I have done everything from stacking the shelves, stacking the van, taking orders, management accounts, marketing, you name it, I have done it. Now I manage the senior managers, oversee what they do and proactively plan ahead. I then make sure the managers and their teams are hitting the targets we have previously sat down and agreed. I am continually looking at opportunities to grow the business and improve the service and the range.

Who has inspired and encouraged you in your career?

My dad is one. The people I tried to emulate when I first started out were Roy Tweed from John Mullers, who has become a friend, and the guys from Ritter Courivaud. I would like to think we are the market leaders now but back then I was only a tiddly little fish and they were the market leaders.

Looking back, what have been the biggest changes you’ve seen in the UK foodservice industry over the years?

Compared to when I first started it’s the internet and technology, software and hardware enhancements. The way we run our business now is completely different to 25 years ago. We now have EDI, route optimisation and the ordering app. We are constantly reviewing and updating our hardware and software. If you don’t do that, you will get left behind very quickly. When I started out, everything was written out, from the invoice to the customer to the management accounts.

In your present role do you personally go out to meet customers?

Yes. I spend a lot of time with customers and suppliers. We take customers abroad two or three times a year on corporate events. I go to numerous meetings with customers. We are an associate member of the Royal Academy of Culinary Arts and I meet customers there sometimes.

Do you get personally involved in recipe development and range selection?

Yes. Not so much now because Lana, my commercial director, has taken that over but I still talk to her a lot and have an input.

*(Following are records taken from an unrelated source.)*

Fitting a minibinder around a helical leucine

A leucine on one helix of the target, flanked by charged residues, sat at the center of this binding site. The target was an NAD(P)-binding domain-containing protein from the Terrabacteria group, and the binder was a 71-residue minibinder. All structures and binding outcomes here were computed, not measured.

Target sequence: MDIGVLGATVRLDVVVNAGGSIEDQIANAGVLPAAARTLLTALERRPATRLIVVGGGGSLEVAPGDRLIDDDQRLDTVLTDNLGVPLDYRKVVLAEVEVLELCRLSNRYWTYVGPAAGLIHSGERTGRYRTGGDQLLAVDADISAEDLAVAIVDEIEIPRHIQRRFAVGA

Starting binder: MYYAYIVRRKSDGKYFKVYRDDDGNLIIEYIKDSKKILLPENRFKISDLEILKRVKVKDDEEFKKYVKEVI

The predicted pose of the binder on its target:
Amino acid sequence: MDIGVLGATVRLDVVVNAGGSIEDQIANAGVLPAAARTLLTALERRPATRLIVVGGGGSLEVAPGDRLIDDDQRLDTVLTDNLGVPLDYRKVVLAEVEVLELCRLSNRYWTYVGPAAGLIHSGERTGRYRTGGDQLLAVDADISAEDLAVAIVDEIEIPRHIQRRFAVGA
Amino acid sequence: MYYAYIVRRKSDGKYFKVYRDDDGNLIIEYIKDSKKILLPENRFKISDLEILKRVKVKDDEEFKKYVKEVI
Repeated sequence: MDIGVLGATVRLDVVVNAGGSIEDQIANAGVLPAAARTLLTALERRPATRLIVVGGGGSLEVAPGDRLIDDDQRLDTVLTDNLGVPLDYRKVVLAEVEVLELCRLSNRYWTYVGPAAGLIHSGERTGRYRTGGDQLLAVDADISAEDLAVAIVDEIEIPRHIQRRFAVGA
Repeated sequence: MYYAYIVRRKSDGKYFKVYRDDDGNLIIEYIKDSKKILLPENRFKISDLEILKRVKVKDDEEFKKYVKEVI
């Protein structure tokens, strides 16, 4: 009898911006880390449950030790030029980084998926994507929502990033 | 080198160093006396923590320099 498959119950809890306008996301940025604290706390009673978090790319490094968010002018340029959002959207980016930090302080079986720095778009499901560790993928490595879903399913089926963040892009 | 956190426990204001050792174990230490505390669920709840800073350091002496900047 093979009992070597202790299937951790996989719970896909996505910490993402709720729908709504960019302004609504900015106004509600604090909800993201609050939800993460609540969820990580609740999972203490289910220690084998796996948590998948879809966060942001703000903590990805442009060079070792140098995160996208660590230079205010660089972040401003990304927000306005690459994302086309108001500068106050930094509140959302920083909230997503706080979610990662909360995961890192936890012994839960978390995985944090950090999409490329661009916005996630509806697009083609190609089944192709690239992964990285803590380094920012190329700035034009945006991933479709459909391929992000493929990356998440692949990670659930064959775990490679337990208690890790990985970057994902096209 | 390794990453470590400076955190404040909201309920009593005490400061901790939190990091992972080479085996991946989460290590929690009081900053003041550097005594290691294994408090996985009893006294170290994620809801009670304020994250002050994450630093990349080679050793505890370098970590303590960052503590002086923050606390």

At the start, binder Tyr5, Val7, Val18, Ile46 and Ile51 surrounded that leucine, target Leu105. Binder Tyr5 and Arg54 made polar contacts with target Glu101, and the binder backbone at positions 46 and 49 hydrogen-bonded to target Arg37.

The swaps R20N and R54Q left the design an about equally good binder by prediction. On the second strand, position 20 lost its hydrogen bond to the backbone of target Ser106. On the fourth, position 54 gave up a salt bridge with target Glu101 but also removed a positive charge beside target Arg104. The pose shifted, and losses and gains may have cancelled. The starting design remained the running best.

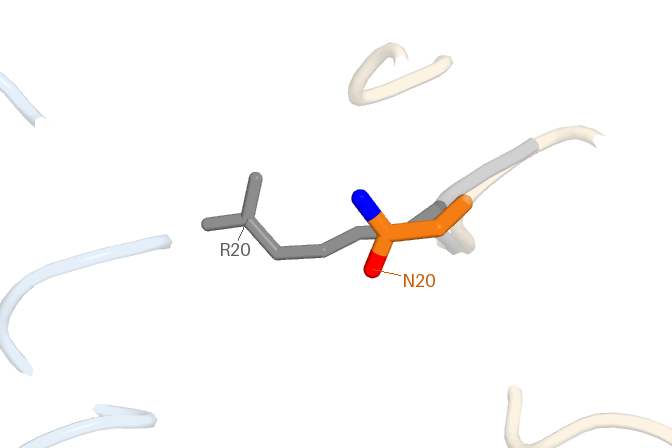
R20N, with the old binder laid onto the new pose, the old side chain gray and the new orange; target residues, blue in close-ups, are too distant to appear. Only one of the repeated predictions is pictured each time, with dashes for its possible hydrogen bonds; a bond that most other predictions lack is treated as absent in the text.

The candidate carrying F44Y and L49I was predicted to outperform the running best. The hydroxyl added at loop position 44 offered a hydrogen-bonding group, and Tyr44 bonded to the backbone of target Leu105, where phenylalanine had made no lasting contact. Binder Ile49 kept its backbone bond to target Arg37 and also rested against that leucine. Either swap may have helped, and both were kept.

How would you sum up Woods as a business these days? What makes you different as a foodservice wholesaler?

We are quite niche. We have a remit regarding what customer we will supply. We say no to a lot of people that want to use us as a supplier. We will only supply to very high end restaurants, gastropubs, wine bars, event caterers or hotels. The reason we have that strict criteria is because we will tailor our range of products and services to a specific type of customer so we can be the very best at it. We don’t want to be a jack of all trades, master of none. We want to be the very best at one trade. That’s what we aspire to be and that’s what we are.

How big is your product range, and what proportion of your products are own brand versus supplier branded?

At the start of the pandemic we saw an opportunity to take on fresh produce, which we have now done. As a result of that we have doubled our product range to about three or four thousand. We have just added an own label range of 270 products which is going to come out in the first quarter of 2021. That’s called the Core range. It will be high quality products at a very competitive price. For fine dining restaurants that absolutely insist on the best, even down to chopped tomatoes, we will provide a quality alternative if they so desire. We felt that with Brexit, Covid and the disastrous year hospitality had in 2020, bringing in an own label range would probably be a good idea. That is being introduced in January. We have been working on it for months. I’m very excited about it. I don’t expect the own label range to have a high percentage of our sales but it’s good to have that option when our customers are going to be finding it tough to get back on their feet.

Do you supply catering equipment?

No, but it’s something that is possibly in the pipeline going forwards. We have just started having the initial conversations about it.

What are the biggest food and drink product trends you’re currently seeing in foodservice and how are you responding to them and being proactive about anticipating further developments?

The last year was a disaster for us. Every time there was a lockdown, every one of our customers closed, apart from the ones that did a bit of takeaway. We had to adapt from normal menus to takeaway menus, which is quite different. I have not been out with our customers for a year and we have not been doing any more trade with our customers for a year. We are having to adapt from reduced trading hours to takeaways and then back again.